Promises from Futura Medical over the outlook for its contraception line have failed to prevent a share sell off.
The Aim-listed company’s share price had slumped by a more than 10 per cent by the market close in London.
Futura said it was close to achieving regulatory approval for a longer shelf life and partner launch for its line of condoms.
The specially designed contraception is meant to help men maintain an erection and maximise penis size, although it has had shelf-life issues that have delayed the launch of the product by its commercial partners.
Losses before tax at the company narrowed to £2.26m in the first half of 2017 from £3.02m the year before, as research and developments costs reduced to £1.79m from £2.48m. Futura ended June with £2.9m in cash, down from £7.23m a year earlier.
Shares in the company more than doubled earlier this month after it announced trials of its erectile dysfunction treatment had found it to be effective, safe, and with the potential to be the fastest-acting product available on the market.
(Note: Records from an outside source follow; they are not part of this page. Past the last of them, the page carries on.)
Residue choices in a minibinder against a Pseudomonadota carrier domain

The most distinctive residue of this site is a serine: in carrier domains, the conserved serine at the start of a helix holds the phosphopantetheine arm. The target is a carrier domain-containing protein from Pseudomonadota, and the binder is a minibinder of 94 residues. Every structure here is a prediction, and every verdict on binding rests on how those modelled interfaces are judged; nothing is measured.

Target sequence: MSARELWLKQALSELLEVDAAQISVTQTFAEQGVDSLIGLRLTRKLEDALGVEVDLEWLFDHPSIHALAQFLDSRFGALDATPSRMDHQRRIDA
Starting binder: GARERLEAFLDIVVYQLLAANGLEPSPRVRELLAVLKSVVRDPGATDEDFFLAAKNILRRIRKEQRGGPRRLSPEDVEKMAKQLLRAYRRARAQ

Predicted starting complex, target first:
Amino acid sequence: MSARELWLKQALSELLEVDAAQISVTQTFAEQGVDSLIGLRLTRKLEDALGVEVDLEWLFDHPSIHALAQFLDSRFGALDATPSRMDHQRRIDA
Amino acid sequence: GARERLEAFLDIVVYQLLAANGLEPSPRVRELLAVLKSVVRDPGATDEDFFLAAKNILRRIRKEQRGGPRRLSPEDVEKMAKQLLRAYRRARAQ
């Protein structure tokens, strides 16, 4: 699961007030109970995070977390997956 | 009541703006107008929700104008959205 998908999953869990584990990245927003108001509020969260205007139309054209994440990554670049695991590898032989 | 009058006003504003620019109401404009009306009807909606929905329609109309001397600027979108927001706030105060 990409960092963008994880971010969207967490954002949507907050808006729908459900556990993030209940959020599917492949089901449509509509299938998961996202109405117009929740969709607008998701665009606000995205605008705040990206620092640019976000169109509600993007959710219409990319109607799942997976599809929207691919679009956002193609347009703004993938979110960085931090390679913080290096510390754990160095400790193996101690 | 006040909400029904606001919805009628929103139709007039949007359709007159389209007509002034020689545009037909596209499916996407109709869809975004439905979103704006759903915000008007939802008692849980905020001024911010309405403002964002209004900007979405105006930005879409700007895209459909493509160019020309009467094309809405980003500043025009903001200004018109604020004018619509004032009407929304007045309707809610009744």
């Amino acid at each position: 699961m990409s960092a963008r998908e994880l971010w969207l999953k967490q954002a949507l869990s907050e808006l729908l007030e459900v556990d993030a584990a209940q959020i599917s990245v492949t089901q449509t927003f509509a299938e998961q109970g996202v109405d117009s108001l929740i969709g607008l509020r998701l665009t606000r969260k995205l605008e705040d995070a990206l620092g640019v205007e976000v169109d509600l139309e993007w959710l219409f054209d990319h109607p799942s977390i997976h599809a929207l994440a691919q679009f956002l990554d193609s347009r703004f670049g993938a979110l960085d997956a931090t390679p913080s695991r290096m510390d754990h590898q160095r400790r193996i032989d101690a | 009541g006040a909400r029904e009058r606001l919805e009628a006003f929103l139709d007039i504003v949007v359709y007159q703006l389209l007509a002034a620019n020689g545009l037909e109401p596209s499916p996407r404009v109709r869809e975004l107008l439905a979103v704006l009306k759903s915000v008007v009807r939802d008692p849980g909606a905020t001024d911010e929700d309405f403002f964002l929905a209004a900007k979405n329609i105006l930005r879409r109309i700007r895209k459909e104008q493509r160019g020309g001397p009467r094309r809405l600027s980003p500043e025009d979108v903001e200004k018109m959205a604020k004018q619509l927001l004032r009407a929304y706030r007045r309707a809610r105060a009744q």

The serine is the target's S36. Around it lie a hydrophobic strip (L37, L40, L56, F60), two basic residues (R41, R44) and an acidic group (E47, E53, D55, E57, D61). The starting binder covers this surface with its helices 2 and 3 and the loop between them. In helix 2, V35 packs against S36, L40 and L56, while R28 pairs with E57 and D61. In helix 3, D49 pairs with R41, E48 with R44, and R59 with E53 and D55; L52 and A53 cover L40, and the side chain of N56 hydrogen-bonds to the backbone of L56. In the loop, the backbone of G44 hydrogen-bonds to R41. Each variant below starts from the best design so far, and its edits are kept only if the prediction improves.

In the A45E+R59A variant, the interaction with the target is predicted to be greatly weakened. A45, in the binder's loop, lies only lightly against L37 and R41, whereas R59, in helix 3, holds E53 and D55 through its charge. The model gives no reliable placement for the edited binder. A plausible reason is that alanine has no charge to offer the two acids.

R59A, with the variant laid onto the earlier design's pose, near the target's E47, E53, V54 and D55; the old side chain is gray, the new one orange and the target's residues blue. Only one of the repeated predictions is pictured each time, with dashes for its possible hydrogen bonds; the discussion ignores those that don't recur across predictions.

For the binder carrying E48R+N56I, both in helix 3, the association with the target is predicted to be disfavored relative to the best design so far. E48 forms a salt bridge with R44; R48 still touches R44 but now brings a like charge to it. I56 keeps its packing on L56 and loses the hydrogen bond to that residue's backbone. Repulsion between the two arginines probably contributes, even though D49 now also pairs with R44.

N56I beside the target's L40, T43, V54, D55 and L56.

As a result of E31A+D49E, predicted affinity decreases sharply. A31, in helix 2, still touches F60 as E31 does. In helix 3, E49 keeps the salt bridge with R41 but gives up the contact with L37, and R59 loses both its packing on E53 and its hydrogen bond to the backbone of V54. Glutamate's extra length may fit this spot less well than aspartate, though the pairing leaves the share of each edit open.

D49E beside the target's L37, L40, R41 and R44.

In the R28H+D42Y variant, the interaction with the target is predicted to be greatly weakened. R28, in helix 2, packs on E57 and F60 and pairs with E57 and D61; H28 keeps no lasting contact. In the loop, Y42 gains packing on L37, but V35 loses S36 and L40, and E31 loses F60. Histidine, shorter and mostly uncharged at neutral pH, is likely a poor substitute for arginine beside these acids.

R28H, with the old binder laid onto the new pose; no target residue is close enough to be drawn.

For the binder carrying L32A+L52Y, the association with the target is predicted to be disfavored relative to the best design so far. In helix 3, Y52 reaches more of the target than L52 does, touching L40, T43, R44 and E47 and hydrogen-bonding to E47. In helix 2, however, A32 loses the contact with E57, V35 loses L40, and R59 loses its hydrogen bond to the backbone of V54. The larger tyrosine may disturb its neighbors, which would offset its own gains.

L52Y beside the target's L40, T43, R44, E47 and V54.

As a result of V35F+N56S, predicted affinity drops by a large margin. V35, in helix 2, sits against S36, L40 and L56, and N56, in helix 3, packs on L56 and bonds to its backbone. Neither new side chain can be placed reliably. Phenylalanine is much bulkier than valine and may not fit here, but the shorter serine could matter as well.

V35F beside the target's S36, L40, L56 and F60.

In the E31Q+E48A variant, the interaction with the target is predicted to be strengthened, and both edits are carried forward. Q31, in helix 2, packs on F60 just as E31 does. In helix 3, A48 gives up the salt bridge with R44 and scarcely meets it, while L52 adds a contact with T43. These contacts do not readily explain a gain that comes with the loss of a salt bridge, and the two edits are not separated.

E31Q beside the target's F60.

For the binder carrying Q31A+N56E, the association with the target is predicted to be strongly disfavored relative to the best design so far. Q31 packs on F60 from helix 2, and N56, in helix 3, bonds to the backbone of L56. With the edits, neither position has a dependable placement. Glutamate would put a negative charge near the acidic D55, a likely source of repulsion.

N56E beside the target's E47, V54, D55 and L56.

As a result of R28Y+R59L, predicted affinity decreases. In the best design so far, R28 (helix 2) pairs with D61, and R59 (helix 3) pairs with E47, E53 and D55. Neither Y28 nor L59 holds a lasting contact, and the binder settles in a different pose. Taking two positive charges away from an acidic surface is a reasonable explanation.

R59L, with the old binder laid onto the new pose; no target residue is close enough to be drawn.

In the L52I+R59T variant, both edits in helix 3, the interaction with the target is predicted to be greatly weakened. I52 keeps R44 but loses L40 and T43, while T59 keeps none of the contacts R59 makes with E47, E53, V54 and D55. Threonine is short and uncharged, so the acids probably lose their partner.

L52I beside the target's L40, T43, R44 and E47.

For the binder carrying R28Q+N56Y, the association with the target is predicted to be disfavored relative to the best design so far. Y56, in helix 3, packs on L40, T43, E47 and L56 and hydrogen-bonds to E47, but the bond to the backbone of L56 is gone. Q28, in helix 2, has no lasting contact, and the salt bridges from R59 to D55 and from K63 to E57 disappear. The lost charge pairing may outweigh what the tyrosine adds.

“We continue to make good progress in the clinical and commercial development of our portfolio of product opportunities. This was highlighted last week with the announcement of positive clinical study results for [the erectile dysfunction treatment]. We are increasingly excited about [its] commercial potential as well as the first partner launch of [the condom] later in the year and the first pain relief out-licensing deal,” said Futura’s chief executive, James Barder.